PROBLEM DETAILS: Go through the records and filter out every line lacking the word "HKYLKILEELDKLVKQVYDLLDDKYERQQIKALIKEVEAAIENIDNITHLQIQILRQKALFILGEAAIYYYDDPEVQAKVKEAQEVAEKLN"; copy the lines that remain.
[RECORDS TO USE]
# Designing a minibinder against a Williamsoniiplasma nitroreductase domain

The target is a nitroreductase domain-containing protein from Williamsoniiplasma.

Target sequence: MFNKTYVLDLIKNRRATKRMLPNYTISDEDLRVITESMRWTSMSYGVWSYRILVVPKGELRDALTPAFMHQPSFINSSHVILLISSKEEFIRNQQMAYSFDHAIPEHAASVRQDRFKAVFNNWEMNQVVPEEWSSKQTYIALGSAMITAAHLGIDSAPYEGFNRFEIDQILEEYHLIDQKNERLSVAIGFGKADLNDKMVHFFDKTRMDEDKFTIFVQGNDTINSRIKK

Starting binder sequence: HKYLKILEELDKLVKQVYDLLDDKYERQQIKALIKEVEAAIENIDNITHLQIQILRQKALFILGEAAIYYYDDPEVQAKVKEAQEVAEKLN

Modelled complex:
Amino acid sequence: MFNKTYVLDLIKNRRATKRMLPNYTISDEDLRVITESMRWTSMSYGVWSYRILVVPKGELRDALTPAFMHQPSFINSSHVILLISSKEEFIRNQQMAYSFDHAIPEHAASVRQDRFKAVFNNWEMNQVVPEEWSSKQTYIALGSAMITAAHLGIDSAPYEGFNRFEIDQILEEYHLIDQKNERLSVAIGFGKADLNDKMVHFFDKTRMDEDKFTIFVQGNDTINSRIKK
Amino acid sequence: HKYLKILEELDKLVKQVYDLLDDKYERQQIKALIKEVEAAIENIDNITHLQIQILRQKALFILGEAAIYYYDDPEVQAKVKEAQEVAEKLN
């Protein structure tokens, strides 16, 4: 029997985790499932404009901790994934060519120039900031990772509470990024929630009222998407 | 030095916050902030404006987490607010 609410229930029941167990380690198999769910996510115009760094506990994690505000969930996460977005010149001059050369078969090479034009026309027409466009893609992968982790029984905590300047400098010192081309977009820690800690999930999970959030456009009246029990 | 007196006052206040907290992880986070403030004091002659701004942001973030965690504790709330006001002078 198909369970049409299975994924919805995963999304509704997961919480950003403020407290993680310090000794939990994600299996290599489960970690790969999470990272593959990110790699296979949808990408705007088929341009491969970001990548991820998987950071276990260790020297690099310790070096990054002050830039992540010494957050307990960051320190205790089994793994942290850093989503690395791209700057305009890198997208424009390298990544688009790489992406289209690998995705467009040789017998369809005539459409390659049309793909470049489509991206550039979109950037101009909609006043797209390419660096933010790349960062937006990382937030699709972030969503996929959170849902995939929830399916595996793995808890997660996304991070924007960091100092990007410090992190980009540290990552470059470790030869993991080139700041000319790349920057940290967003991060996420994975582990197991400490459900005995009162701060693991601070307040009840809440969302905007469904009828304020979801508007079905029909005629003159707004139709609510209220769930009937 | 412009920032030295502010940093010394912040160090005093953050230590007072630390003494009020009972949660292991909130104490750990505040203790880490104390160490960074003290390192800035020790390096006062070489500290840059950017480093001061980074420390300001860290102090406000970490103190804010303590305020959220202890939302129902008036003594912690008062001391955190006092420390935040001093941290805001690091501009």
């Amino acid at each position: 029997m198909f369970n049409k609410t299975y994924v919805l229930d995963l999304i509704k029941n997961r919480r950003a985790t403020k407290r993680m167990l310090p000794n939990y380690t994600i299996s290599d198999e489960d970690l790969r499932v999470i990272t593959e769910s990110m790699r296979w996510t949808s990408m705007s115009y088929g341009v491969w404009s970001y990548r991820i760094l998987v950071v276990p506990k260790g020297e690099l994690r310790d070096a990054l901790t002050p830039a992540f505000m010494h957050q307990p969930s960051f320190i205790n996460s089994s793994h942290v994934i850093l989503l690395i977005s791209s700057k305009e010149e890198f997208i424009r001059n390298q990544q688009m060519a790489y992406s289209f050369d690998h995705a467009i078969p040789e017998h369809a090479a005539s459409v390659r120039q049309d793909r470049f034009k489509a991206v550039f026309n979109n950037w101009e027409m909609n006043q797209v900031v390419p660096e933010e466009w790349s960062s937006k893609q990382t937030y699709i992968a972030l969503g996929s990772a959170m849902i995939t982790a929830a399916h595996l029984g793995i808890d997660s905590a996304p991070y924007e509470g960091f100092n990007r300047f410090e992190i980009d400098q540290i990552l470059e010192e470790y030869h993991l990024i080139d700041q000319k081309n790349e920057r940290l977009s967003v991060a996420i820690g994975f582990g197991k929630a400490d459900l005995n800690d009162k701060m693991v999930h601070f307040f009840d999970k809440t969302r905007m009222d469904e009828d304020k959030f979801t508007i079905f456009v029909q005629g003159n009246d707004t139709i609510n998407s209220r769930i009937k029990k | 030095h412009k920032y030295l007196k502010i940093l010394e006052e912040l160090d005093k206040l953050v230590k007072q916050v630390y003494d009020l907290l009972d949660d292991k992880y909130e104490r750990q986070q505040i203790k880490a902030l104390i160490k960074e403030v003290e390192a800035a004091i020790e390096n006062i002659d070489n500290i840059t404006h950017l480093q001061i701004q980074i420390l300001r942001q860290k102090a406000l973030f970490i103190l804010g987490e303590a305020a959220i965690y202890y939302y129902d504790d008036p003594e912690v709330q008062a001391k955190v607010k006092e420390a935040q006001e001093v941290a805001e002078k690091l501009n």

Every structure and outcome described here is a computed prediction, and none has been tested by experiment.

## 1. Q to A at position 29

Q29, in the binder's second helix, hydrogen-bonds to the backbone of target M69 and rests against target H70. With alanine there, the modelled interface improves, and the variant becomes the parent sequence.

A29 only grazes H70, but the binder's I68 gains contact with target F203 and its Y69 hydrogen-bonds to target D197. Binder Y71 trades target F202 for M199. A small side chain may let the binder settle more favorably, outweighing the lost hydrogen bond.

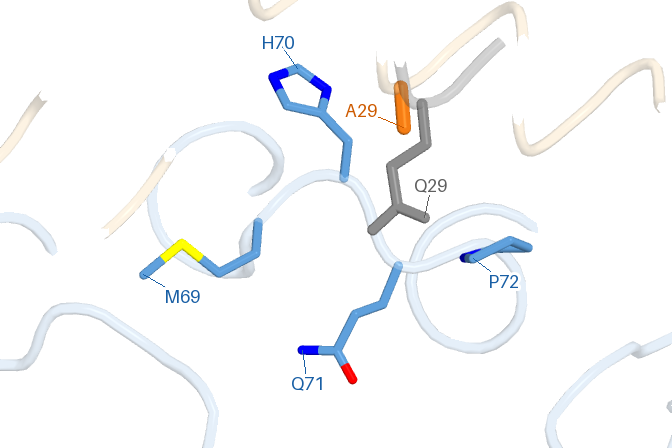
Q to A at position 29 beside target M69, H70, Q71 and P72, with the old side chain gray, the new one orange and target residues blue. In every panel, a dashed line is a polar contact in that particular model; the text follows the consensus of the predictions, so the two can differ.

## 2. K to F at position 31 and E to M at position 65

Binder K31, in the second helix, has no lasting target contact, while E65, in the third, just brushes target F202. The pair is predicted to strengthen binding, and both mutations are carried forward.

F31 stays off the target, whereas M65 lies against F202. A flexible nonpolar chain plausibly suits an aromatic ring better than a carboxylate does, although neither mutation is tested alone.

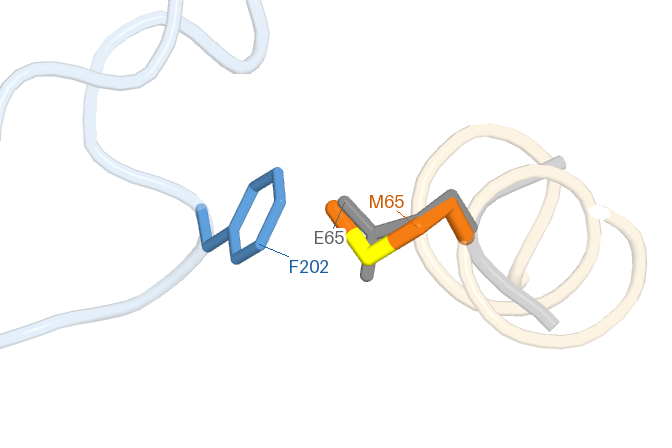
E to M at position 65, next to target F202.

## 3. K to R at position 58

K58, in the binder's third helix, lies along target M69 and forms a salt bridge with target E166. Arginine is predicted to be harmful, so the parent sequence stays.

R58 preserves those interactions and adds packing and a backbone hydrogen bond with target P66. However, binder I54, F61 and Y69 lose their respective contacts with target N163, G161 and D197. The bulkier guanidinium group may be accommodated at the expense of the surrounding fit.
[/RECORDS TO USE]
SOLUTION BELOW:
Starting binder sequence: HKYLKILEELDKLVKQVYDLLDDKYERQQIKALIKEVEAAIENIDNITHLQIQILRQKALFILGEAAIYYYDDPEVQAKVKEAQEVAEKLN
Amino acid sequence: HKYLKILEELDKLVKQVYDLLDDKYERQQIKALIKEVEAAIENIDNITHLQIQILRQKALFILGEAAIYYYDDPEVQAKVKEAQEVAEKLN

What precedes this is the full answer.